* Exercise:
Write out each line of the material again, word for word.
# # # #
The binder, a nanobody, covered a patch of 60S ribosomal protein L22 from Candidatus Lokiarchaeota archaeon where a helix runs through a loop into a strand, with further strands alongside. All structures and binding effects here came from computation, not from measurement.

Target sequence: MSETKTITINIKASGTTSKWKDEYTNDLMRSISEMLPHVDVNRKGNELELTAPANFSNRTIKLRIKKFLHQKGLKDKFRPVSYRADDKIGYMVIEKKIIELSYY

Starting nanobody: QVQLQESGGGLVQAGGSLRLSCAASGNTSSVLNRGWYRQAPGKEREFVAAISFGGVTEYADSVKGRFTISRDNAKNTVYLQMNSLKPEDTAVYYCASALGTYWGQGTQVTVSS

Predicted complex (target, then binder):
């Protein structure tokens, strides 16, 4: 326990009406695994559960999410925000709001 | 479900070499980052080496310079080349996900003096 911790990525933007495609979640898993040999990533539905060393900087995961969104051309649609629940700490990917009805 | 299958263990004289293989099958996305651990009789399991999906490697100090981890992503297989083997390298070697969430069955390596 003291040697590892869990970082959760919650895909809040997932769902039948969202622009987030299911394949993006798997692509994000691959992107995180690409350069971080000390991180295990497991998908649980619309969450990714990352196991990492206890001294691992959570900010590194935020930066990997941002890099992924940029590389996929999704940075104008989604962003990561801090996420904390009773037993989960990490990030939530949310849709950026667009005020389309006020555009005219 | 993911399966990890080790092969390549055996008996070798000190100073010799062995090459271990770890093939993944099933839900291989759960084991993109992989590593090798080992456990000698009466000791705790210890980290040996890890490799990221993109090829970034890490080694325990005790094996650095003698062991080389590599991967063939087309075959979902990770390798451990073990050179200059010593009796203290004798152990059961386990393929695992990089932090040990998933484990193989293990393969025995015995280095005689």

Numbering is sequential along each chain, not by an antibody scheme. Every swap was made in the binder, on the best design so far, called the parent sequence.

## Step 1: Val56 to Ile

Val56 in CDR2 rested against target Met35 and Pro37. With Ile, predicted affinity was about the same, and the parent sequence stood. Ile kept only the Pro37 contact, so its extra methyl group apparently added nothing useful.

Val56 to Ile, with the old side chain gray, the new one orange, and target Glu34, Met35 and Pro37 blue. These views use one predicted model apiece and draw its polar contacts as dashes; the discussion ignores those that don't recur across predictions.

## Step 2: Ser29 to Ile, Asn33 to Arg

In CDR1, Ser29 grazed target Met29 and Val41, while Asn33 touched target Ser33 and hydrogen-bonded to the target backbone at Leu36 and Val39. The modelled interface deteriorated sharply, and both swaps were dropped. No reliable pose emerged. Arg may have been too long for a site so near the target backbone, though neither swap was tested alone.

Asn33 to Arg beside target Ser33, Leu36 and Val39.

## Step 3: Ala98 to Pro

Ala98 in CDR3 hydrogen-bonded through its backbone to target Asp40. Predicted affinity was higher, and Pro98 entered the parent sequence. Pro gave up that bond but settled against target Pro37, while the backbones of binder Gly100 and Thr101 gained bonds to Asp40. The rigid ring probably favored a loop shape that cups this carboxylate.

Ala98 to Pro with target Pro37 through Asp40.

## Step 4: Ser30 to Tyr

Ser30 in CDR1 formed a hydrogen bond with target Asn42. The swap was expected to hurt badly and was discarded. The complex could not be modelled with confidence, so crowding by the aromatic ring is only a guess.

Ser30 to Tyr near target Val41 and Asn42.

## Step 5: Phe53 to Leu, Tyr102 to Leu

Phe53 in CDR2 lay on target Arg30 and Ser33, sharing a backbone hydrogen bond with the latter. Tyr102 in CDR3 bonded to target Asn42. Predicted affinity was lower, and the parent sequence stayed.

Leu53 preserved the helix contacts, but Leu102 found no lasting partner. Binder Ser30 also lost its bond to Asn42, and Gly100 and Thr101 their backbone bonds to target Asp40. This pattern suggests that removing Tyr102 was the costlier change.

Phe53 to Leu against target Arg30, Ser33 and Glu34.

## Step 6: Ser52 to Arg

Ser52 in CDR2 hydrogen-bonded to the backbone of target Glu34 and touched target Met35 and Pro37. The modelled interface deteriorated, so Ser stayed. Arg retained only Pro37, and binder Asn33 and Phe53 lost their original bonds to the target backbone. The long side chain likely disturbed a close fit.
# # # #
* Exercise answer:
The binder, a nanobody, covered a patch of 60S ribosomal protein L22 from Candidatus Lokiarchaeota archaeon where a helix runs through a loop into a strand, with further strands alongside. All structures and binding effects here came from computation, not from measurement.

Target sequence: MSETKTITINIKASGTTSKWKDEYTNDLMRSISEMLPHVDVNRKGNELELTAPANFSNRTIKLRIKKFLHQKGLKDKFRPVSYRADDKIGYMVIEKKIIELSYY

Starting nanobody: QVQLQESGGGLVQAGGSLRLSCAASGNTSSVLNRGWYRQAPGKEREFVAAISFGGVTEYADSVKGRFTISRDNAKNTVYLQMNSLKPEDTAVYYCASALGTYWGQGTQVTVSS

Predicted complex (target, then binder):
């Protein structure tokens, strides 16, 4: 326990009406695994559960999410925000709001 | 479900070499980052080496310079080349996900003096 911790990525933007495609979640898993040999990533539905060393900087995961969104051309649609629940700490990917009805 | 299958263990004289293989099958996305651990009789399991999906490697100090981890992503297989083997390298070697969430069955390596 003291040697590892869990970082959760919650895909809040997932769902039948969202622009987030299911394949993006798997692509994000691959992107995180690409350069971080000390991180295990497991998908649980619309969450990714990352196991990492206890001294691992959570900010590194935020930066990997941002890099992924940029590389996929999704940075104008989604962003990561801090996420904390009773037993989960990490990030939530949310849709950026667009005020389309006020555009005219 | 993911399966990890080790092969390549055996008996070798000190100073010799062995090459271990770890093939993944099933839900291989759960084991993109992989590593090798080992456990000698009466000791705790210890980290040996890890490799990221993109090829970034890490080694325990005790094996650095003698062991080389590599991967063939087309075959979902990770390798451990073990050179200059010593009796203290004798152990059961386990393929695992990089932090040990998933484990193989293990393969025995015995280095005689």

Numbering is sequential along each chain, not by an antibody scheme. Every swap was made in the binder, on the best design so far, called the parent sequence.

## Step 1: Val56 to Ile

Val56 in CDR2 rested against target Met35 and Pro37. With Ile, predicted affinity was about the same, and the parent sequence stood. Ile kept only the Pro37 contact, so its extra methyl group apparently added nothing useful.

Val56 to Ile, with the old side chain gray, the new one orange, and target Glu34, Met35 and Pro37 blue. These views use one predicted model apiece and draw its polar contacts as dashes; the discussion ignores those that don't recur across predictions.

## Step 2: Ser29 to Ile, Asn33 to Arg

In CDR1, Ser29 grazed target Met29 and Val41, while Asn33 touched target Ser33 and hydrogen-bonded to the target backbone at Leu36 and Val39. The modelled interface deteriorated sharply, and both swaps were dropped. No reliable pose emerged. Arg may have been too long for a site so near the target backbone, though neither swap was tested alone.

Asn33 to Arg beside target Ser33, Leu36 and Val39.

## Step 3: Ala98 to Pro

Ala98 in CDR3 hydrogen-bonded through its backbone to target Asp40. Predicted affinity was higher, and Pro98 entered the parent sequence. Pro gave up that bond but settled against target Pro37, while the backbones of binder Gly100 and Thr101 gained bonds to Asp40. The rigid ring probably favored a loop shape that cups this carboxylate.

Ala98 to Pro with target Pro37 through Asp40.

## Step 4: Ser30 to Tyr

Ser30 in CDR1 formed a hydrogen bond with target Asn42. The swap was expected to hurt badly and was discarded. The complex could not be modelled with confidence, so crowding by the aromatic ring is only a guess.

Ser30 to Tyr near target Val41 and Asn42.

## Step 5: Phe53 to Leu, Tyr102 to Leu

Phe53 in CDR2 lay on target Arg30 and Ser33, sharing a backbone hydrogen bond with the latter. Tyr102 in CDR3 bonded to target Asn42. Predicted affinity was lower, and the parent sequence stayed.

Leu53 preserved the helix contacts, but Leu102 found no lasting partner. Binder Ser30 also lost its bond to Asn42, and Gly100 and Thr101 their backbone bonds to target Asp40. This pattern suggests that removing Tyr102 was the costlier change.

Phe53 to Leu against target Arg30, Ser33 and Glu34.

## Step 6: Ser52 to Arg

Ser52 in CDR2 hydrogen-bonded to the backbone of target Glu34 and touched target Met35 and Pro37. The modelled interface deteriorated, so Ser stayed. Arg retained only Pro37, and binder Asn33 and Phe53 lost their original bonds to the target backbone. The long side chain likely disturbed a close fit.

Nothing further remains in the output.